Nearly a Decade After Death, Connecticut Hockey Icon Jason Pagni’s Legacy Stronger Than Ever
by Cameron Levasseur/CHN Reporter
“You’ve got to dig in!” C.J. Marottolo barks at his players as he paces up and down the bench at Avon Old Farms on Dec. 1. There’s 3.8 seconds on the clock. His Sacred Heart Pioneers lead American International, 5-4, one defensive zone faceoff between them and victory.
The players know their roles: win the draw, then — “just eat it, kill it,” Marottolo says.
First line centerman John Jaworski slides up to the dot to face AIC’s Dustin Manz. Manz wins the faceoff, but Jaworski wins the battle, forcing the puck into the corner for the rest of his team to pile on and “kill it.”

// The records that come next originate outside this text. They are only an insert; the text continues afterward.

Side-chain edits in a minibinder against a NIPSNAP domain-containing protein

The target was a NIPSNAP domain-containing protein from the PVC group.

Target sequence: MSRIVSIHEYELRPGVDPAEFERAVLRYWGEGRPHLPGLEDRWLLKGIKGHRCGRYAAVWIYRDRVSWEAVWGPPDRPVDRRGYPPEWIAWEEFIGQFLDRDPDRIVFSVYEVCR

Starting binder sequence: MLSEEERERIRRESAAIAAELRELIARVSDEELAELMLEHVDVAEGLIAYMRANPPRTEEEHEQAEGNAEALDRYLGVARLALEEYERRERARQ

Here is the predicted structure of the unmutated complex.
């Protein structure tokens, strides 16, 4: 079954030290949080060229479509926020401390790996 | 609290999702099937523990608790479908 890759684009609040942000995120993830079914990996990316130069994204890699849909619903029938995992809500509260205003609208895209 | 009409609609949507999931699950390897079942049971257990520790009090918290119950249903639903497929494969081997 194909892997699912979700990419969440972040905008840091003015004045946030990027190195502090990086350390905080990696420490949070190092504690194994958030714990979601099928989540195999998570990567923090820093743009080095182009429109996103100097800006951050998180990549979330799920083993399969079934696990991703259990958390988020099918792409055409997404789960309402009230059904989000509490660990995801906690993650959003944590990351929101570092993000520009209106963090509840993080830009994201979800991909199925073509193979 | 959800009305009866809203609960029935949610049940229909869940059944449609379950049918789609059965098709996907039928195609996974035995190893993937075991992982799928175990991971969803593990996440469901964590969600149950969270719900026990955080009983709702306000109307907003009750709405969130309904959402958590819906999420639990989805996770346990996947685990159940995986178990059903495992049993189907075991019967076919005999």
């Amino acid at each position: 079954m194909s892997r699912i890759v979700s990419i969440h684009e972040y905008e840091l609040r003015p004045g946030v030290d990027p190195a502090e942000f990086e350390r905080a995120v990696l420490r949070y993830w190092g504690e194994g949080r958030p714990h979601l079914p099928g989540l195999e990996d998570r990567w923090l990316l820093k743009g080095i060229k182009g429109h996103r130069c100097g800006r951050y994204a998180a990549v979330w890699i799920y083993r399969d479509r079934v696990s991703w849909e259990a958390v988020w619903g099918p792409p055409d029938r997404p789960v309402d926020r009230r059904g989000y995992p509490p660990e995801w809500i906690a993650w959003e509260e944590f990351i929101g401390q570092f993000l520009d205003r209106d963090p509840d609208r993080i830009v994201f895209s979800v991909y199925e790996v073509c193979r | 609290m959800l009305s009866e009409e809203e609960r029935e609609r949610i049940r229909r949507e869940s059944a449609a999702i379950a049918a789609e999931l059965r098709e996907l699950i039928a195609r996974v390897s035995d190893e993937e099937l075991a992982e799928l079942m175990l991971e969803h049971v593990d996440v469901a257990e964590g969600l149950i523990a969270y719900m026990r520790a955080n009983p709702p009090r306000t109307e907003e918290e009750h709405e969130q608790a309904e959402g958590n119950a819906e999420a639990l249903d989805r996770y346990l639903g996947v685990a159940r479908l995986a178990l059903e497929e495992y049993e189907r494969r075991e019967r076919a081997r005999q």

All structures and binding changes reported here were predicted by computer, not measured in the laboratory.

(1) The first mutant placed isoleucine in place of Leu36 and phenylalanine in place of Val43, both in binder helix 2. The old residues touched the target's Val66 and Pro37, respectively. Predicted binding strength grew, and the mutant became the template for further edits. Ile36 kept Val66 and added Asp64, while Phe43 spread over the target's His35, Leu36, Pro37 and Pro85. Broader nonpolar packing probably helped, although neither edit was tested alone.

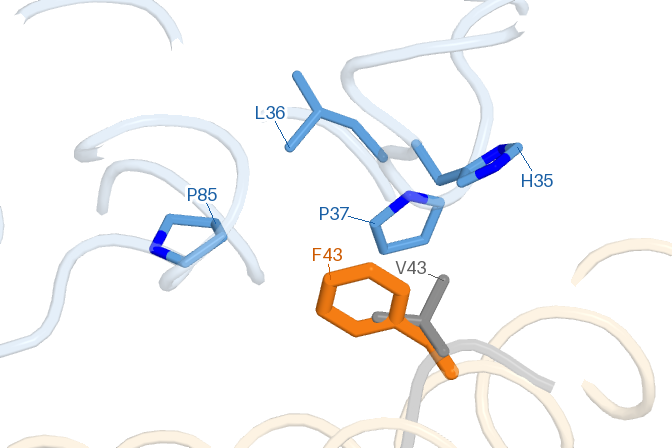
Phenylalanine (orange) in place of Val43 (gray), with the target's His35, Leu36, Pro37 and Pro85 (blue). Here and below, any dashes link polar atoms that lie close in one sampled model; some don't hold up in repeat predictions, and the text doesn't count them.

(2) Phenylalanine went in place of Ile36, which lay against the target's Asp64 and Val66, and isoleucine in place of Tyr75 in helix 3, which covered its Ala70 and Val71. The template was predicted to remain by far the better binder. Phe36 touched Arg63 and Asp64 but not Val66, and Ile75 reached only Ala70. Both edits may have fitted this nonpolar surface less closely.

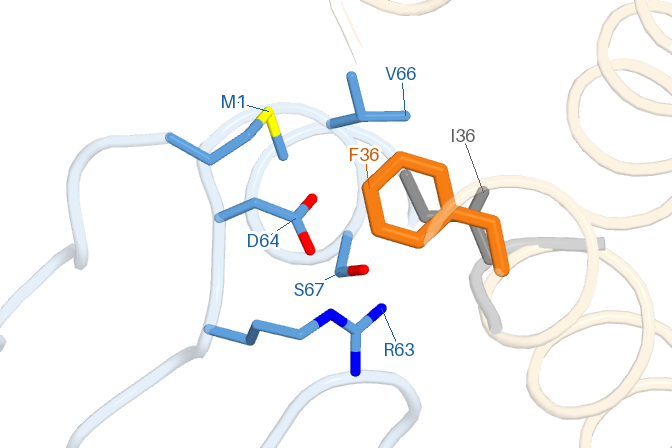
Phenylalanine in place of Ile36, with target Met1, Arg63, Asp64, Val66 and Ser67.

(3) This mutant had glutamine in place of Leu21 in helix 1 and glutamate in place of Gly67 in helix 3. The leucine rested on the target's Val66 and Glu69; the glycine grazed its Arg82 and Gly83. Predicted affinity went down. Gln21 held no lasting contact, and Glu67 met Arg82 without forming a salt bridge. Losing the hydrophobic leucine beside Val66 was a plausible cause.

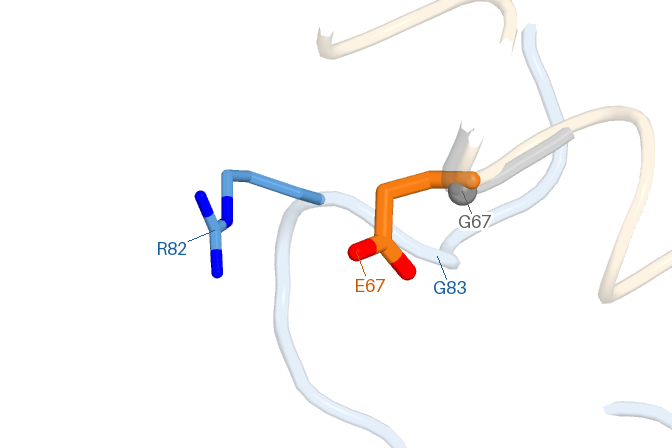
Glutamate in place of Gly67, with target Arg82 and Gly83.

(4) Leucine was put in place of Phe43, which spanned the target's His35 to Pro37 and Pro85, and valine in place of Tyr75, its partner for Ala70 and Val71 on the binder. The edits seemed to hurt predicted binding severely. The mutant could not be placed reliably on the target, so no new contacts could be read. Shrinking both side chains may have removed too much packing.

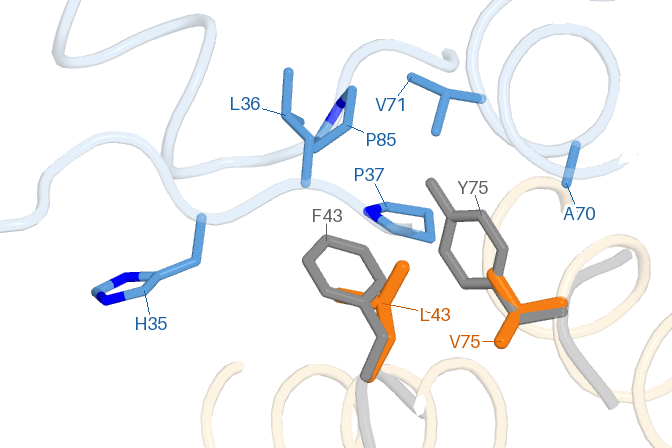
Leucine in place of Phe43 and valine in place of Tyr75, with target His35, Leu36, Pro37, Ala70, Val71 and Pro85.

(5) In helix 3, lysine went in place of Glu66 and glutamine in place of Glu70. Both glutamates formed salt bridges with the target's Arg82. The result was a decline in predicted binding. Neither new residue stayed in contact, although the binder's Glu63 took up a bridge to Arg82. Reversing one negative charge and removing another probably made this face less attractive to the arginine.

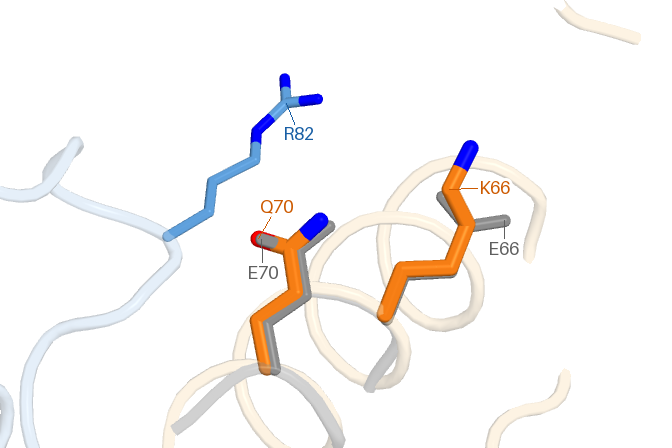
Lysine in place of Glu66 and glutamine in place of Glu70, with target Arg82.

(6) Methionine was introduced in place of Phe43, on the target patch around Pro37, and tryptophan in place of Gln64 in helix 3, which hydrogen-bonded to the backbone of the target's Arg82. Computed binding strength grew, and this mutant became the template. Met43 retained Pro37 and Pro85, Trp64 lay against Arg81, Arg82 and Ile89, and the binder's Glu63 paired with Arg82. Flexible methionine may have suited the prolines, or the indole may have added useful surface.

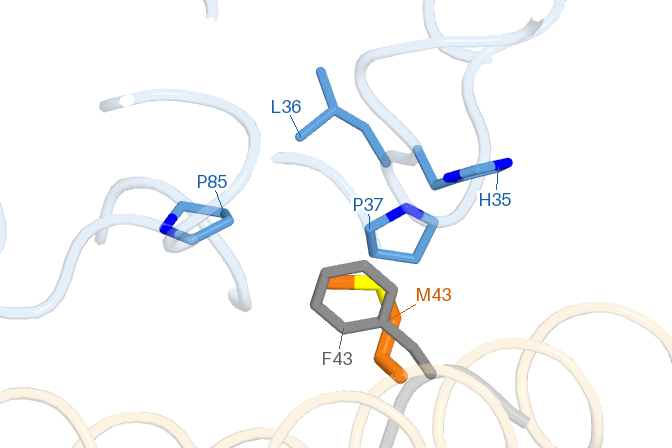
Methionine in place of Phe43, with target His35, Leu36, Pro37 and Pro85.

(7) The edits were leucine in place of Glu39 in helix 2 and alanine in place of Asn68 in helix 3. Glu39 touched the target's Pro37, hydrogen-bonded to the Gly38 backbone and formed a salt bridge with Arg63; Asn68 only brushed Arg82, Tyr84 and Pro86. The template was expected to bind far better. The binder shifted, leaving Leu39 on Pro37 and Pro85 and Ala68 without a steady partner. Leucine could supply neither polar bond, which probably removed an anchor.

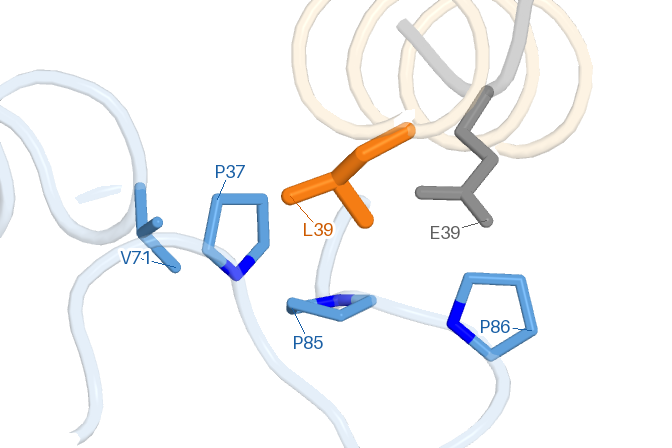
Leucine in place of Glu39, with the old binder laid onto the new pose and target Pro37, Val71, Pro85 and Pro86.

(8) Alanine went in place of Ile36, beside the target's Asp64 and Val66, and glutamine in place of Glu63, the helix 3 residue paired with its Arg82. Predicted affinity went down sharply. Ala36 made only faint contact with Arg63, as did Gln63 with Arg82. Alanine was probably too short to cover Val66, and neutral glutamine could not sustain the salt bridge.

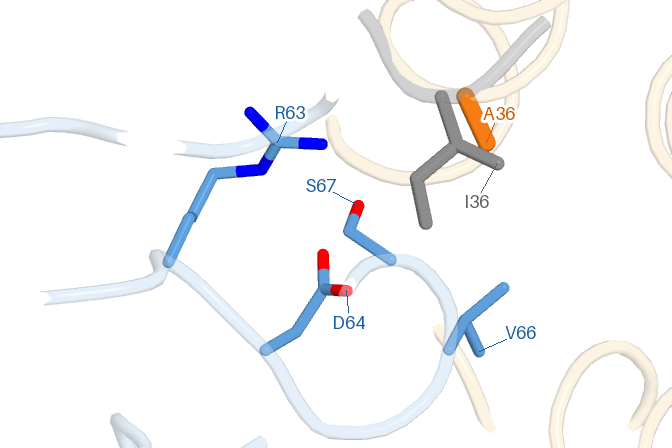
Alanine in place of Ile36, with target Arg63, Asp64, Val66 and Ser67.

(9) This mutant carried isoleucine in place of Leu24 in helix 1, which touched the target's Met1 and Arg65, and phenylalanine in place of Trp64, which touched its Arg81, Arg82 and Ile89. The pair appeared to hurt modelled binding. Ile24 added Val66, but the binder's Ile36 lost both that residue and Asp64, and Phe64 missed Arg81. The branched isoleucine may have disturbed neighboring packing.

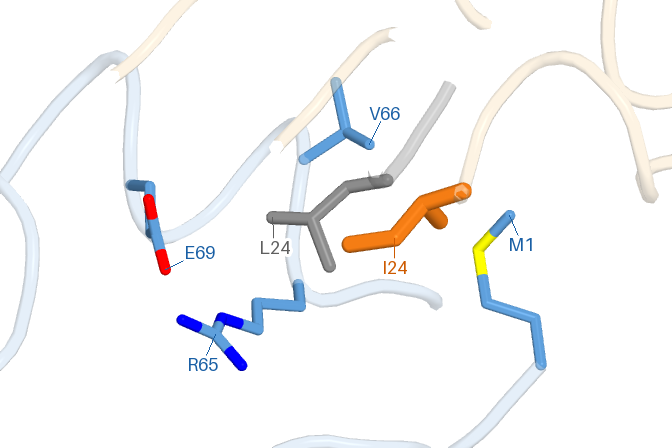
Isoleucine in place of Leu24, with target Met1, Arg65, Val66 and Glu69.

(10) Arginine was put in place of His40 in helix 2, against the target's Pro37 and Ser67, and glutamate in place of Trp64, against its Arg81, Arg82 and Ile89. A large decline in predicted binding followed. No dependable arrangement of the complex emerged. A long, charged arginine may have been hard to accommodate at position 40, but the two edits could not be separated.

The buzzer sounds, Sacred Heart holds on, extending its win streak to five games and its lead atop the Atlantic Hockey standings to five points. Marottolo takes a moment to look around John T. Gardner Rink — an hour from the Pioneers’ home facilities in Fairfield — and reflect on why he’s there.
He can still picture himself in the stands, watching prep school games alongside Jason Pagni, an Avon alumnus, lifelong friend and pillar of the Connecticut hockey community who died in 2014.
“Tonight’s win’s a little extra special,” he said. “When you have a game like this, where the game is about his memory, I think about him a lot.”
The game is the ninth Sacred Heart has played in Pagni’s honor, an idea originally introduced by Marottolo to raise money for the education of Pagni’s two daughters. It now serves as the primary fundraiser for the Connecticut Hockey Foundation, which aims to give back to youth hockey in the state in Pagni’s memory.
“We wanted to (remember) Jason in a way that we thought would last for a long time because his impact on hockey at the youth, prep and community level will never be replaced,” said Eric Opin, the foundation’s director and Pagni’s lawyer for a decade.
Pagni, or “Pags” as he’s lovingly referred to, lived for hockey. He was the life of the party, always wearing a smile and carrying stories that could “break down a room with laughter.”
On Friday, the 650 people packed into the arena on Avon’s campus were smiling in his memory.